秀吉提到的“神国”日本,自然是以天皇身为天照大神子孙来体现的。也就是说,秀吉否定了基督教义中唯一神的存在,坚决不认同基督教的神凌驾日本的神,以及神的化身——天皇。这个主张延续到取代丰臣政权而立的德川幕府。

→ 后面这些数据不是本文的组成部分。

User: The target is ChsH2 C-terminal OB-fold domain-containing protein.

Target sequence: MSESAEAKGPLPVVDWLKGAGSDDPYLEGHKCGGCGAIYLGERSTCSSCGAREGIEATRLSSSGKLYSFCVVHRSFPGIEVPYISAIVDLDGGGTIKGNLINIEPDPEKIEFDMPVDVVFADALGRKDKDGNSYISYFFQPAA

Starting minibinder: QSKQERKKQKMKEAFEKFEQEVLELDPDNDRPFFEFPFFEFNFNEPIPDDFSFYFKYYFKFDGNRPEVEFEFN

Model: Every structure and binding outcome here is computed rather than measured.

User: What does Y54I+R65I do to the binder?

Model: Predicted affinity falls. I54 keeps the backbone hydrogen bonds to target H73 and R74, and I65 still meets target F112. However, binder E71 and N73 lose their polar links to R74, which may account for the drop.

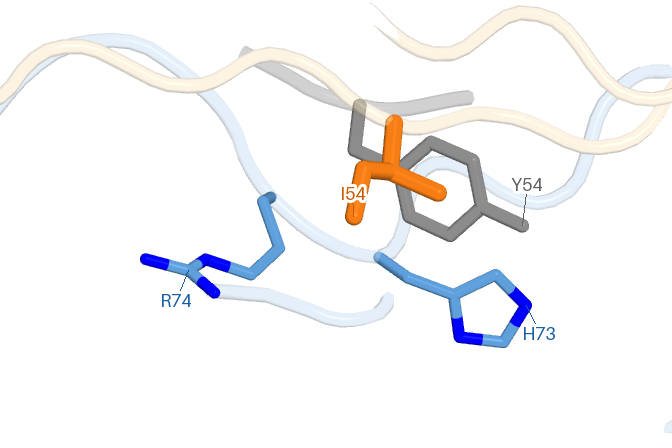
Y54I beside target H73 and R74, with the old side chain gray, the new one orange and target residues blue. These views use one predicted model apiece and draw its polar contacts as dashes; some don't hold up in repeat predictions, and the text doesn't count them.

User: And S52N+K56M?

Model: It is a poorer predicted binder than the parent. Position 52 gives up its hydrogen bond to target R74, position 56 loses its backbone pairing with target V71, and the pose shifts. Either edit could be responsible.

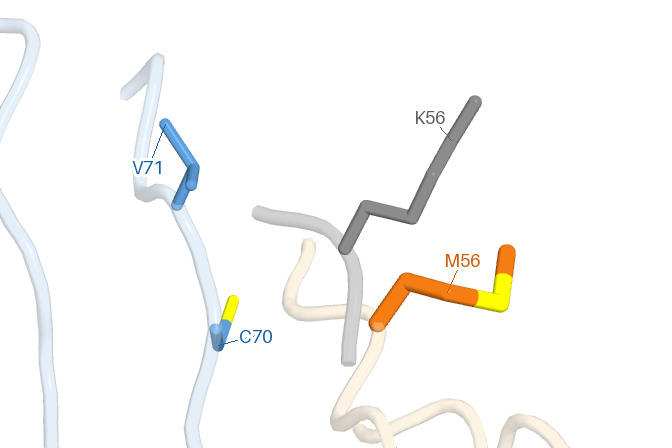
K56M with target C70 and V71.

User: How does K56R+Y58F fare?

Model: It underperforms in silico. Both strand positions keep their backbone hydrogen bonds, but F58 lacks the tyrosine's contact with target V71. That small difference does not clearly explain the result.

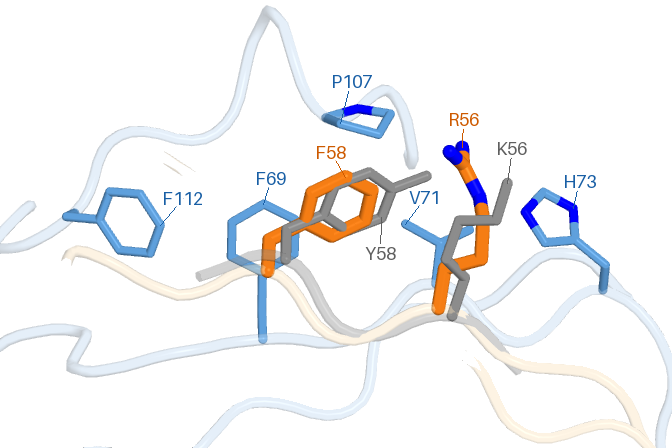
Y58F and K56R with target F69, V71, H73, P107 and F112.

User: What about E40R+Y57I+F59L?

严格说来真正的当事者天皇,有没有发表过对基督教的看法呢?接下来听听江户时代初期的后水尾上皇,以及江户时代末期的孝明天皇的说法。后水尾上皇在1668年出家时,向当时在位的儿子后光明天皇提到:
有信心(对神佛的信仰心)的人,不可以邪路为志,凡事皆守正路为要。
上皇在这里说的“邪路”便是指神佛以外的其他信仰,自然包括了基督教。上皇认为天皇笃信神佛才是正路,信仰基督教是坚决不可的行为。孝明天皇的言论则更为直接,他在1858年奉献给伊势神宫的宣命中说:
蛮夷屡来……深请与我和亲(建交),后有并吞之兆,又邪教传染亦可恐矣。
孝明天皇以坚持排外攘夷著称,他对西方的宗教怀有恐惧,当然是不难理解的。但我们从其发言可知,天皇以及他身边的人士都视基督教为“邪教”,视其为欧美诸国吞并日本的武器。这种认识虽然多少受到江户时代以来的排耶、禁教意识影响,但自基督教传到日本以后,天皇对其观感大抵不算很正面,视其为影响国家的负面存在。
天皇对基督教的态度既来源于宗教的排他性,也源于其作为一国之君保护国家与传统的使命感。